To bridge the gap between these laboratory discoveries and patient cures, Chai recognizes the importance of collaborations between biologists, engineers, clinicians and many others.
“Over the years, the most exciting thing is to work with a lot of smart people,” he said. “I’m just humbled to see the colleagues that we have at USC and also, of course, the interactions I’ve had with people from all over the world.”
As one example, he’s currently collaborating with colleagues at UCLA; the University of California, San Francisco; the University of California, San Diego; the University of California, Davis; the University of California, Berkeley; Stanford University; and City of Hope to form a National Institutes of Health (NIH)-funded Center for Dental, Oral and Craniofacial Tissue and Organ Regeneration, or C-DOCTOR for short. This center aims to accelerate tissue engineering and regenerative therapies into clinical trials to treat dental, oral and craniofacial conditions.
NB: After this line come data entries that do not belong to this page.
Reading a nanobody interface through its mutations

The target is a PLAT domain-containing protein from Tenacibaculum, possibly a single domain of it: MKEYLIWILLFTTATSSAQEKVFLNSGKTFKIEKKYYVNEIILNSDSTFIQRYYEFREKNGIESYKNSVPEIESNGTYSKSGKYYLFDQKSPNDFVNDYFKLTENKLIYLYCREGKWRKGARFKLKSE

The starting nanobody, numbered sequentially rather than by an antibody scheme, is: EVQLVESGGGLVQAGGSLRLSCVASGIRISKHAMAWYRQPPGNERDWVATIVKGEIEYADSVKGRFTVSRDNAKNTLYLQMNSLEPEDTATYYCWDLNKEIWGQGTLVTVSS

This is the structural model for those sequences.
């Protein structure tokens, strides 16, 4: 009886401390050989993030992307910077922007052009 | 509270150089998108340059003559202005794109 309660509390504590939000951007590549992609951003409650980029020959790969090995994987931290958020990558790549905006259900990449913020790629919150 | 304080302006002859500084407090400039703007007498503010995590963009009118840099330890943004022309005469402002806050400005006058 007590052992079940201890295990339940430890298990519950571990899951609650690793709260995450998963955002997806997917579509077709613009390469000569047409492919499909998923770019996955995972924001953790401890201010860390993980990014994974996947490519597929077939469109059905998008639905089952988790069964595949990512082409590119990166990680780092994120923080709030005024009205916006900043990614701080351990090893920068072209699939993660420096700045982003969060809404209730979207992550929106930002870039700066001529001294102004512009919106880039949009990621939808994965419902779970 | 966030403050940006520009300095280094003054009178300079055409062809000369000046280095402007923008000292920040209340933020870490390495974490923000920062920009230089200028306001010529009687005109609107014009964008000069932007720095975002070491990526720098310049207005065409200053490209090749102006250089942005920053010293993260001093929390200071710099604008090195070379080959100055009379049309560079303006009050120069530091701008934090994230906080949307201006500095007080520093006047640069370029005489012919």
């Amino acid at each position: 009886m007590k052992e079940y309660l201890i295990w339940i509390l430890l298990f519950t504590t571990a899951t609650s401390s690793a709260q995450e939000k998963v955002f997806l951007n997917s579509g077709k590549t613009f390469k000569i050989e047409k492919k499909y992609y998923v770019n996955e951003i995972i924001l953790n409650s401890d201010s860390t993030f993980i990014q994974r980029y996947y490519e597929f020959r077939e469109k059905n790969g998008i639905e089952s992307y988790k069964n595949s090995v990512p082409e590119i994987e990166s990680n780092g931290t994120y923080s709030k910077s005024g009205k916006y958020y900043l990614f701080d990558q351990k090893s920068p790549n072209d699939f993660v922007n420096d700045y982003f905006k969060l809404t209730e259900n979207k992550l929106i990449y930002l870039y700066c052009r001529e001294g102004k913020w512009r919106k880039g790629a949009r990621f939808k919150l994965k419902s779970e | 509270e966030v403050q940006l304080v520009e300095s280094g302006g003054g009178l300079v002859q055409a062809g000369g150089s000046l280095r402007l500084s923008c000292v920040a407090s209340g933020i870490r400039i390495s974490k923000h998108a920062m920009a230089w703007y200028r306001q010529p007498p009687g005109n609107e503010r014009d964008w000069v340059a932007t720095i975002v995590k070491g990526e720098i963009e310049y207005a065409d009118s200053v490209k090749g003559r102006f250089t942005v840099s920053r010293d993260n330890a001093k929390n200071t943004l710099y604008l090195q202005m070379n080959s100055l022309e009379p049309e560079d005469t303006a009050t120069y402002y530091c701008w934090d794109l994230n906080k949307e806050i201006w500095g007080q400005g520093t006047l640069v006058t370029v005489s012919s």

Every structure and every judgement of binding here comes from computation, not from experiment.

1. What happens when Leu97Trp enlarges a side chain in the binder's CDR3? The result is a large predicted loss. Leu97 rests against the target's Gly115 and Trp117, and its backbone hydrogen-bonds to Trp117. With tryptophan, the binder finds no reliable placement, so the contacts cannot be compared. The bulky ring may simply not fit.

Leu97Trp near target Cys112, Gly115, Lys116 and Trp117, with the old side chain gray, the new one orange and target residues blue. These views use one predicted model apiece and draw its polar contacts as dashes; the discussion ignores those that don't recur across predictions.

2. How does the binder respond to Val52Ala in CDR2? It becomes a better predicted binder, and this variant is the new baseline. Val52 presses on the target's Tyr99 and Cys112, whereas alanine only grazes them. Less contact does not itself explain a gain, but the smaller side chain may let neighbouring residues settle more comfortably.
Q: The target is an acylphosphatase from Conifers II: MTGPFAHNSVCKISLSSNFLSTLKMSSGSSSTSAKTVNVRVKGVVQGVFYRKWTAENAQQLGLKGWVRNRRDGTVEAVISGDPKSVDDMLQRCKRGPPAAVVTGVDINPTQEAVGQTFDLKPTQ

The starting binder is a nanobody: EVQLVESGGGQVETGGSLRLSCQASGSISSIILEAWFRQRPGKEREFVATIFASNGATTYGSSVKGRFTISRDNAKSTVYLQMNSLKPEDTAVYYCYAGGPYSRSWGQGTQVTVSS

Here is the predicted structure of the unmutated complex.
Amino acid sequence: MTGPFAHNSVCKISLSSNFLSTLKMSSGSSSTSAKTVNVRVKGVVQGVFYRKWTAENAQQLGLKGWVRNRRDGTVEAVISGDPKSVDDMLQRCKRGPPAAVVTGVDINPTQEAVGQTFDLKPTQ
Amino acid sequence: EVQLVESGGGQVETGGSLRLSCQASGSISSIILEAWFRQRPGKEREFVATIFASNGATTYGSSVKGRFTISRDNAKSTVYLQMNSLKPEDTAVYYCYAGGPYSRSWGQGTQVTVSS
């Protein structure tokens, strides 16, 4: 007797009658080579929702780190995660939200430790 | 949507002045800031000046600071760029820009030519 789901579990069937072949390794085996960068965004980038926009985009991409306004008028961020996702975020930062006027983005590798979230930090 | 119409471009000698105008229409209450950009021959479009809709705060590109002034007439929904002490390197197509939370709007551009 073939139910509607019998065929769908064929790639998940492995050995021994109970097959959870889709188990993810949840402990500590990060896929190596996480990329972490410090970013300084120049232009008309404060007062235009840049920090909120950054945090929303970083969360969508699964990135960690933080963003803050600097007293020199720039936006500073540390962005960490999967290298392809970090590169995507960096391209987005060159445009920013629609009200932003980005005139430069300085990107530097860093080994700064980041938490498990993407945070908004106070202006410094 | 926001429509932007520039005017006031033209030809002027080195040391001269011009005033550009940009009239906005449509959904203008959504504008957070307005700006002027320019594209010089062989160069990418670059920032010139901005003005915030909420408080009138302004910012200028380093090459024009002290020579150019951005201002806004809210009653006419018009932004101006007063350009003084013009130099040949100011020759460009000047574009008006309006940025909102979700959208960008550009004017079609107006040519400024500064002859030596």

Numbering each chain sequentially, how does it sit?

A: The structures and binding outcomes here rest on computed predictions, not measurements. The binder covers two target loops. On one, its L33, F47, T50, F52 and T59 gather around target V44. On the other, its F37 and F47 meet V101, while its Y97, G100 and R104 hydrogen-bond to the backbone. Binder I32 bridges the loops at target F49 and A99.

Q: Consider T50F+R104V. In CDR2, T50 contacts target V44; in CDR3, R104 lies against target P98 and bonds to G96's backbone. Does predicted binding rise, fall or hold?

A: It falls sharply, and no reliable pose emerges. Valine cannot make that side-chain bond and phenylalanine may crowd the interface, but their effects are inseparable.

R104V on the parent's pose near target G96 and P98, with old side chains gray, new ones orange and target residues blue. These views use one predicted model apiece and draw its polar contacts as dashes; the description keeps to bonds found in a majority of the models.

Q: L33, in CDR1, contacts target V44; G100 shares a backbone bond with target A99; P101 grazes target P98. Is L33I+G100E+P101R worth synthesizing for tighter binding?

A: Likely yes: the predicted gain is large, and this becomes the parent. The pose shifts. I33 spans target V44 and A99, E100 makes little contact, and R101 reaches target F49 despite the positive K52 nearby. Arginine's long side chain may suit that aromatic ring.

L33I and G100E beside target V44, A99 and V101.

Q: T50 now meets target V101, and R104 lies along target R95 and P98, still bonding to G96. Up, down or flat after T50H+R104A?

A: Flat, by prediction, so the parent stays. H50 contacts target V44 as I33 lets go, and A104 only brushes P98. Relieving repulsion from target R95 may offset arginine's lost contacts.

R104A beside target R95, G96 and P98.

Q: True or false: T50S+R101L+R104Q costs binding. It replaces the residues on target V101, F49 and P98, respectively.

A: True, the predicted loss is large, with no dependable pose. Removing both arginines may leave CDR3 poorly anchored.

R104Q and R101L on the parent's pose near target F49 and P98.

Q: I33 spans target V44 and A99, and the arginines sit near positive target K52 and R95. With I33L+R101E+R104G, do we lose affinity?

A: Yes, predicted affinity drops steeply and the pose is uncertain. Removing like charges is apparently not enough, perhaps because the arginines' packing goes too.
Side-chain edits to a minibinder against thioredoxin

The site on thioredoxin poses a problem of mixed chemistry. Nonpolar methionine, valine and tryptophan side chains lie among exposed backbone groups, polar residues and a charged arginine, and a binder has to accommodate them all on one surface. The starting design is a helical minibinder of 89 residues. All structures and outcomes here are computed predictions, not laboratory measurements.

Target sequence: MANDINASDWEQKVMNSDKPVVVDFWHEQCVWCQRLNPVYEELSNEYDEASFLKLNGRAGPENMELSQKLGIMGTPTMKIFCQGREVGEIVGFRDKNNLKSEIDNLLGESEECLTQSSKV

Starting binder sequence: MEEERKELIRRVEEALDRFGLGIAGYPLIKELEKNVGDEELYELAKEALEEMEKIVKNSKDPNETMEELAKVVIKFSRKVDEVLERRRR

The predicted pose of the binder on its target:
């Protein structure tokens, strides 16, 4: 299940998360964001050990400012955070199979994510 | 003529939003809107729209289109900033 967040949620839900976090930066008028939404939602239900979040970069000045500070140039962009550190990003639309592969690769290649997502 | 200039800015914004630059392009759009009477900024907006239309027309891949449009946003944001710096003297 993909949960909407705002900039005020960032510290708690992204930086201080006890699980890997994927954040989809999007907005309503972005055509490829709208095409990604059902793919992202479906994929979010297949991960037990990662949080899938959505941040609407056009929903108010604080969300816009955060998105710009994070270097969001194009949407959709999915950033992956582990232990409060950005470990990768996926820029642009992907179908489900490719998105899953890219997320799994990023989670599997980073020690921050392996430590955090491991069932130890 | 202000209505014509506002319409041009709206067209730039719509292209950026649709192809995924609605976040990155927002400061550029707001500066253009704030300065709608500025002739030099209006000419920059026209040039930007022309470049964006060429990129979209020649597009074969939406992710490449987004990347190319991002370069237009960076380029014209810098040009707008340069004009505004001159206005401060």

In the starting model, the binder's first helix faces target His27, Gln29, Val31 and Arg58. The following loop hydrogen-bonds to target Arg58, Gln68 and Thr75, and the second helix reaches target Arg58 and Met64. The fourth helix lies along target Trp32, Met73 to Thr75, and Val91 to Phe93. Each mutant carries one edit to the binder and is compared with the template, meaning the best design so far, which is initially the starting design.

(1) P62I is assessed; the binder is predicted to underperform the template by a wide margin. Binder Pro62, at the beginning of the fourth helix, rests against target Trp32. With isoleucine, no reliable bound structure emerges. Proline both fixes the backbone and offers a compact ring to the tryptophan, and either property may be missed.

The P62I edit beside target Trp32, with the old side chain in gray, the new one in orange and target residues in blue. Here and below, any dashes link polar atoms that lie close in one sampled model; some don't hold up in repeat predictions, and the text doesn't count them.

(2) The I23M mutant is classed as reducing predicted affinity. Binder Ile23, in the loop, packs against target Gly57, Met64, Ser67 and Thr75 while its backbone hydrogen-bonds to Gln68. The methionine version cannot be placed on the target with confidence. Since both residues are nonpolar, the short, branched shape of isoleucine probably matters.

Another multi-institutional collaboration, called FACEBASE, is essentially “crowd-sourcing” a large, NIH-funded and publicly available database related to craniofacial development. The massive amounts of resulting data are maintained by Carl Kesselman, director of the Biomedical Data Center at USC Viterbi.
Despite his busy and productive research portfolio, Chai still devotes his Thursdays to seeing patients as a general dentist and oral surgeon.
“I’ve continued that throughout my career, because I really love the interaction with patients, and it’s a very rewarding process,” he said. “If I can help one or just a few patients to make their lives better, I think that’s worth it.”